As a proud Reform Jew, a woman, a feminist and a Jewish leader, I am bound by my personal values and by our core Jewish values to support not only the Women of the Wall and my Israeli Reform colleagues, but to proudly hold the Torah for all the women in Israel who are told they cannot worship freely and openly. And I am bound by my personal and Jewish values to speak truth to power and to show up in Israel even in the most challenging, most fraught and messiest of moments. It’s times like these — moments permeated with fear, anger, violence and confusion — that we must show up. 

But it doesn’t end there; these times are also for introspection. As Reform rabbis, we must constantly assess how to support the modern state of Israel while holding Israeli lawmakers accountable for the well-being and livelihood for all under their control, including Palestinians. Just as we speak out for justice at home, we have a responsibility to raise our voices to speak out for justice in Israel as well. Just as we believe in speaking up for the powerless at home, we must pursue that in our relationship to Israel as well. Just as we engage in the work of anti-racism and racial justice at home, we must hold that as a value here too.

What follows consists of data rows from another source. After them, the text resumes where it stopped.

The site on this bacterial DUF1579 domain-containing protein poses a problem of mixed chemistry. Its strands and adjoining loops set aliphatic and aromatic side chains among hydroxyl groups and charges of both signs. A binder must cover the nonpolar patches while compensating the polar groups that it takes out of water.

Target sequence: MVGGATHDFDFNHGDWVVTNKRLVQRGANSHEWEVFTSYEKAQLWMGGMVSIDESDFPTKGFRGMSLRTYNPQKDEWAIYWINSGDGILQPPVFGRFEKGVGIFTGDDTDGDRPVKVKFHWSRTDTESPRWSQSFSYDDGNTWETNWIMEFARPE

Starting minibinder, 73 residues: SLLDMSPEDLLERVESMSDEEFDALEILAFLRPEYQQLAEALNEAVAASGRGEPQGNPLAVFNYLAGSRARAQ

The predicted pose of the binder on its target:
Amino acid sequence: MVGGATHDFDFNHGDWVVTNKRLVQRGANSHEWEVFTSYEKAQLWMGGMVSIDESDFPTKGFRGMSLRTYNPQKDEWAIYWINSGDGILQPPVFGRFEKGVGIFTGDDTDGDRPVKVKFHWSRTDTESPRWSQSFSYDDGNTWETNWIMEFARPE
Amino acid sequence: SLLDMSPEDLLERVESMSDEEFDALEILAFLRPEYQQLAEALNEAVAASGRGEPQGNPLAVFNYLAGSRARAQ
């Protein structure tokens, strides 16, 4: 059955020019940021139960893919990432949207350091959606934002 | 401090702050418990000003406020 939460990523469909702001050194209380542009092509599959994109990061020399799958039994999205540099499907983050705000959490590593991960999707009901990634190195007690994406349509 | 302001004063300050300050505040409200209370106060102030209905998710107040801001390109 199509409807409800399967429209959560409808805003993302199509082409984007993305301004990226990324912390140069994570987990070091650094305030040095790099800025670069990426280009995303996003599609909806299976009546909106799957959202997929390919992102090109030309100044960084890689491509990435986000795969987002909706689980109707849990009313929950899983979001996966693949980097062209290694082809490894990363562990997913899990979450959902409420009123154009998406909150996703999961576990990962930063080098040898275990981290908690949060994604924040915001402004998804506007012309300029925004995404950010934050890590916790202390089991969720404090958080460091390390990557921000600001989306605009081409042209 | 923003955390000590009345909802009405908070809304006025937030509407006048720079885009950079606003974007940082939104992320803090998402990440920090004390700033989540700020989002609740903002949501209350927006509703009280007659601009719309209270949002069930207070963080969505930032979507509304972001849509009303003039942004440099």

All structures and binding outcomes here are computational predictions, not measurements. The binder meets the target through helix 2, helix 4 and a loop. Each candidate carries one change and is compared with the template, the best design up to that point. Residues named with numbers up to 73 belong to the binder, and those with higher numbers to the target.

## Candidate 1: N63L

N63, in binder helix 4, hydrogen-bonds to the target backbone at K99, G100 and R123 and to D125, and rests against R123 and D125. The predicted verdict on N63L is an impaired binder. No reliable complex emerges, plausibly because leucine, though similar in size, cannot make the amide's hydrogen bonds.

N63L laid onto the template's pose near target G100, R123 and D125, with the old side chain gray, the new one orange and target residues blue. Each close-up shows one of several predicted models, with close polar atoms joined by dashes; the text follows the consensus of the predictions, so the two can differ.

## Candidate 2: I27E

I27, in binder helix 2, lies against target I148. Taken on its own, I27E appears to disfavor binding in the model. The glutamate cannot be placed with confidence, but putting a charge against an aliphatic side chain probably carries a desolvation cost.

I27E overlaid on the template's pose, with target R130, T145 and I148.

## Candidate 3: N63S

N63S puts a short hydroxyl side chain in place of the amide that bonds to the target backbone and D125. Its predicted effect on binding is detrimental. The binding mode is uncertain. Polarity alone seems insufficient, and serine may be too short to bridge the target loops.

The reality is, rabbis hold a wide spectrum of opinions on Israel — as do those we serve — and sometimes those views may be in opposition to each other. Even so, we cannot avoid talking to each other about Israel. We have to be willing to have difficult conversations with each other without falling back on accusation and polarization. We have to learn to live with disagreement and be open to considering different perspectives and narratives. We have to be able to move beyond terms like “pro-Israel” and “anti-Israel,” as the reality is much more complex and nuanced than those two binary positions, and the energy we spend on using these terms to discredit each other is a waste of our resources. 

We have to get comfortable with having a large, open tent — in the rabbinate, in our home communities and in our own families. The Israel of today is complicated and can often be antithetical to the very Jewish values we hold dear, and frankly, often unwelcoming to who we are. But that doesn’t mean we have to give up on Israel, or on the array of voices within the tent. Even in, or especially in, the midst of turbulence and violence, we have to keep speaking to and learning from each other, and holding on to the hope that one day Israel may yet become the country of its greatest potential. 

Whether we are in Israel or back home, we will not stop speaking out about and raising our voices against injustice. We will not stop fighting for the protection and vision of Israel as a Jewish and pluralistic, democratic state in which the aspirations of all of Israel’s inhabitants — Jews, Muslims and Christians, religious and secular — can peacefully coexist with equal rights and protections.

We will not stop praying for and working to build the Israel of our highest aspirations and hopes. We will not stop believing in the Israel we know is possible. 

(Rabbi Hara Person is the current and first female chief executive for the Central Conference of American Rabbis, the largest and oldest rabbinical organization in the world. The views expressed in this commentary do not necessarily reflect those of Religion News Service.)